Published 30 Mar 2023 in cs.LG, cs.AI, and cs.SE

Abstract: Large pre-trained code generation models, such as OpenAI Codex, can generate syntax- and function-correct code, making the coding of programmers more productive and our pursuit of artificial general intelligence closer. In this paper, we introduce CodeGeeX, a multilingual model with 13 billion parameters for code generation. CodeGeeX is pre-trained on 850 billion tokens of 23 programming languages as of June 2022. Our extensive experiments suggest that CodeGeeX outperforms multilingual code models of similar scale for both the tasks of code generation and translation on HumanEval-X. Building upon HumanEval (Python only), we develop the HumanEval-X benchmark for evaluating multilingual models by hand-writing the solutions in C++, Java, JavaScript, and Go. In addition, we build CodeGeeX-based extensions on Visual Studio Code, JetBrains, and Cloud Studio, generating 4.7 billion tokens for tens of thousands of active users per week. Our user study demonstrates that CodeGeeX can help to increase coding efficiency for 83.4% of its users. Finally, CodeGeeX is publicly accessible and in Sep. 2022, we open-sourced its code, model weights (the version of 850B tokens), API, extensions, and HumanEval-X at https://github.com/THUDM/CodeGeeX.

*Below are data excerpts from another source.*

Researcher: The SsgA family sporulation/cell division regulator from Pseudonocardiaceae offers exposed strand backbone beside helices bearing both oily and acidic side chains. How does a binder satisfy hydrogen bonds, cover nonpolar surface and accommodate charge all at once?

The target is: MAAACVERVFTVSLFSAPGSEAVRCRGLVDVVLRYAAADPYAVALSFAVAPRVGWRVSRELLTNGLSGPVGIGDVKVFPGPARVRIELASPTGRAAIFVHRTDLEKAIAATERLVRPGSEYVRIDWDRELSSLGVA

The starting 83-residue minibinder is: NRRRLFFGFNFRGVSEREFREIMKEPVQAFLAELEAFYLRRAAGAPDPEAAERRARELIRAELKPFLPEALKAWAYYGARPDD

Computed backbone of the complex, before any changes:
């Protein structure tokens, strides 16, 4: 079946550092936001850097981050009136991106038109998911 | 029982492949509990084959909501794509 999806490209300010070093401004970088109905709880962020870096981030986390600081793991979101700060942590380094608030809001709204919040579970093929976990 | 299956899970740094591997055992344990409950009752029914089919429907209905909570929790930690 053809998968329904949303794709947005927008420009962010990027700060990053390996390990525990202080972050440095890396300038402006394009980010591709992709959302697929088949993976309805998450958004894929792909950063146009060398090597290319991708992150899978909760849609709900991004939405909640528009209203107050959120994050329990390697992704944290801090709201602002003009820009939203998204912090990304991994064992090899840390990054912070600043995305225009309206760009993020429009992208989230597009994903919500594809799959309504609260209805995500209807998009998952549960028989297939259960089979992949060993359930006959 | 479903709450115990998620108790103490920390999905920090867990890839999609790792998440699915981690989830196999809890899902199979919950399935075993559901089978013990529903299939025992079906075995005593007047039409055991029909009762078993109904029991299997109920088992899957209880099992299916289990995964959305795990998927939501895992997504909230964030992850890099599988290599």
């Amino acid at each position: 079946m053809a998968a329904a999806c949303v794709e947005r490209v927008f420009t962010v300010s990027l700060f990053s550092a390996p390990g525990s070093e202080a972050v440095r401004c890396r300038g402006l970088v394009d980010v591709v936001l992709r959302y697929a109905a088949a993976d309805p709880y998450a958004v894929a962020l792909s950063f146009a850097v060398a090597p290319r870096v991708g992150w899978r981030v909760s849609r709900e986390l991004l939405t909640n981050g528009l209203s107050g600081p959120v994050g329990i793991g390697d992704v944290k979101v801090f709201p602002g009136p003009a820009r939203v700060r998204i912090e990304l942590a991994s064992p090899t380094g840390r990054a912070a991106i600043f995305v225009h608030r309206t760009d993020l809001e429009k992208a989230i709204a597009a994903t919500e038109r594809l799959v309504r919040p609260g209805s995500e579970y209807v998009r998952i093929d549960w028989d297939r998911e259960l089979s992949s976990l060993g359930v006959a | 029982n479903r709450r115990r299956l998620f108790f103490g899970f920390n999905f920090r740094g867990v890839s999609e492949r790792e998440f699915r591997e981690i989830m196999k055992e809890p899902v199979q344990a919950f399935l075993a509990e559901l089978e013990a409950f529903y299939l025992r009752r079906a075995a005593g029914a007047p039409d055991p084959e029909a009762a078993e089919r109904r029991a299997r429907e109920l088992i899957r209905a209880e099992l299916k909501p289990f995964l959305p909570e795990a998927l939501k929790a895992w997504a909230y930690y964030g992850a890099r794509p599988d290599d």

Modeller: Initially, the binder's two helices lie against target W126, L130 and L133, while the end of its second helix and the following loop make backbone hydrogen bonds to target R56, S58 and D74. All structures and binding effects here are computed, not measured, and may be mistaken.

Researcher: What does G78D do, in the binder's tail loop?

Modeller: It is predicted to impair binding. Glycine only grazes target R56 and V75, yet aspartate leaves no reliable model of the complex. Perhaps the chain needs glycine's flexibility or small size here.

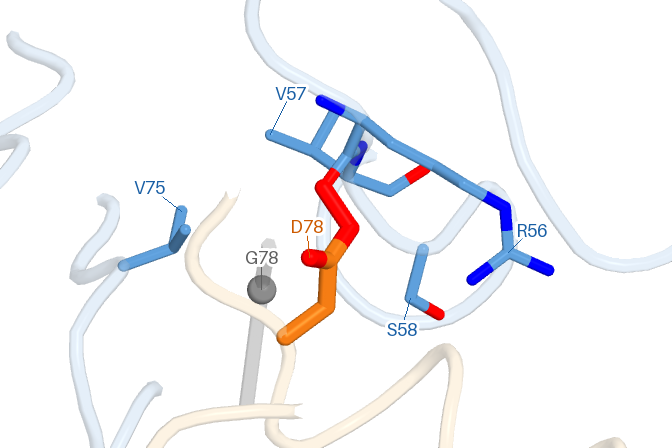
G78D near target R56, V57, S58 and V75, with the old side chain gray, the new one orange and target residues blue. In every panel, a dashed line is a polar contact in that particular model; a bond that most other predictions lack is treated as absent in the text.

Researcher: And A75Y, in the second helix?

CodeGeeX: A Multilingual Pre-Trained Model for Code Generation

The paper introduces CodeGeeX, a cutting-edge multilingual model for code generation capable of functioning across 23 programming languages with a significant parameter size of 13 billion. The model demonstrates superiority over existing multilingual code models of similar scale, emphasizing its capabilities in both code generation and translation, as evidenced by evaluations on the HumanEval-X benchmark.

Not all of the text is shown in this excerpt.